Four-track EP ‘Inertia’ is the debut EP from Cork based Perish, the brainchild of Australian musician and producer Ciaran Corcoran.

Released on 9th February via Bandcamp through Cork City based label Sunshine Cult Records (available for streaming and purchase here), the release was previewed by Terror Swimming; a fuzzy, reverb-soaked noise-pop cut marked by metallic, stratospheric guitar voicings and obscured vocals that hark back to ‘Isn’t Anything’ era My Bloody Valentine and relentless, Krautrock-inspired rhythms.

A fitting mission statement then, as ‘Inertia’ itself opens with the washed-out, deceptively dissonant Vision, a song that unveils what is surely Corcoran’s secret weapon – that of the hidden hook. On first listen, the mumbled vocal melody seems to almost fight against the chugging, atonal riffage and minimal drumbeat before throwing a phantom jab in the form of a chord progression that reveals itself to tie the sum of all parts together and lend a melody that you didn’t realise was there the whole time, buried in all the ramshackle.
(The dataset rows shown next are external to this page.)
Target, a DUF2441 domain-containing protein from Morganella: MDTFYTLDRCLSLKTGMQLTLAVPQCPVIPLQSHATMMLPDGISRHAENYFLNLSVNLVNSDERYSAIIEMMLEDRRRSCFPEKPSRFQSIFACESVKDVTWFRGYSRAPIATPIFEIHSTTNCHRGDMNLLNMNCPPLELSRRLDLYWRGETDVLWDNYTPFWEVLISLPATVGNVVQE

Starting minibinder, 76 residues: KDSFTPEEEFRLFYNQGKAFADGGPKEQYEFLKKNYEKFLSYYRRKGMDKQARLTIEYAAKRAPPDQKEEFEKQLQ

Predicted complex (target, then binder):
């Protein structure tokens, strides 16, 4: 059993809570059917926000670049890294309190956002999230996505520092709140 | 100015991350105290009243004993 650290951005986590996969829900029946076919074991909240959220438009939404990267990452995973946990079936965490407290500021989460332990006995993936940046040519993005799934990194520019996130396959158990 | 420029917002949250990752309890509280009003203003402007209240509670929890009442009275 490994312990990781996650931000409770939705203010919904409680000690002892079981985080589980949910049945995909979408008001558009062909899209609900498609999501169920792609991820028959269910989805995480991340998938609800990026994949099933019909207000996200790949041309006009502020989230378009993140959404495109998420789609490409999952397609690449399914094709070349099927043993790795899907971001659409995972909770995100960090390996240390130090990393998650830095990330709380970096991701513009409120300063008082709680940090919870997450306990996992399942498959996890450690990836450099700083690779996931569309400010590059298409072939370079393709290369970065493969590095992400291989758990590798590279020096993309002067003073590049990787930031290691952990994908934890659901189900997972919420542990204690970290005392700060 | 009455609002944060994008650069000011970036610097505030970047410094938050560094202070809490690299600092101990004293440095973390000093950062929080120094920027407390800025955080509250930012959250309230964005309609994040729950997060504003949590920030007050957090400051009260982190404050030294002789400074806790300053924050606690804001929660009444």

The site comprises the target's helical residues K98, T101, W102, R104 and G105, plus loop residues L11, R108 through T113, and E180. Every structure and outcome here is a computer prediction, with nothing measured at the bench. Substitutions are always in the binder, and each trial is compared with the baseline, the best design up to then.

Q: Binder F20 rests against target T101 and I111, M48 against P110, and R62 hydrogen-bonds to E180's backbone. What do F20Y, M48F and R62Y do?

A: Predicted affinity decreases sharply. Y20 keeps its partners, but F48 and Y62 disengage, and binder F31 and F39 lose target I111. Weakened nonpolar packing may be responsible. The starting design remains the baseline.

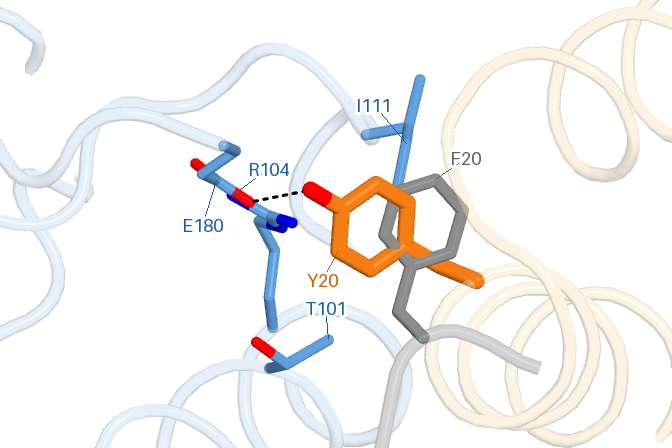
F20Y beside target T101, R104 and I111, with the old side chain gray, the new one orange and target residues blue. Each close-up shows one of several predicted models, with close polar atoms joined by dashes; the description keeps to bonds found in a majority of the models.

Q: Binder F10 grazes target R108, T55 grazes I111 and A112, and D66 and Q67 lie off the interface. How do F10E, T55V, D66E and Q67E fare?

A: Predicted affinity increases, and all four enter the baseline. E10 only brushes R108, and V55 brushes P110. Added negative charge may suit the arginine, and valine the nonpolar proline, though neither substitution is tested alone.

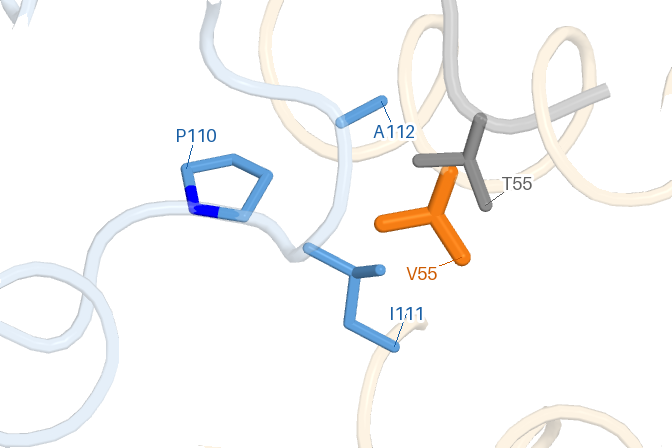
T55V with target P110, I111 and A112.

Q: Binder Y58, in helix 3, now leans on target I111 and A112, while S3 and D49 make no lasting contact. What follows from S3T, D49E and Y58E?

The EP truly carves its niche on its third (and title) track. Carried by and drawing the listener in with a repetitious groove, clamorous guitars fade in and out of view over a constant rhythm and alien-like vocals. Closer No Time is an instrumental driven by a motorik beat and coloured with reverse-reverbrated guitars.

Throughout the EP, vocals are treated as a mere instrument than as a channel through which ideas are communicated or emotions are conveyed. They are present here to add to the drone, the sleepy tone used by Corcoran a signifier of the hypnosis the music seeks to induce.

As a debut piece, ‘Inertia’ is solid. Perish successfully craft a soporific quartet of psychedelic, impressionistic tunes and effectively, one of the more sonically intriguing EPs thus far in 2018 with proven replay value, revealing more to its listeners with each listen.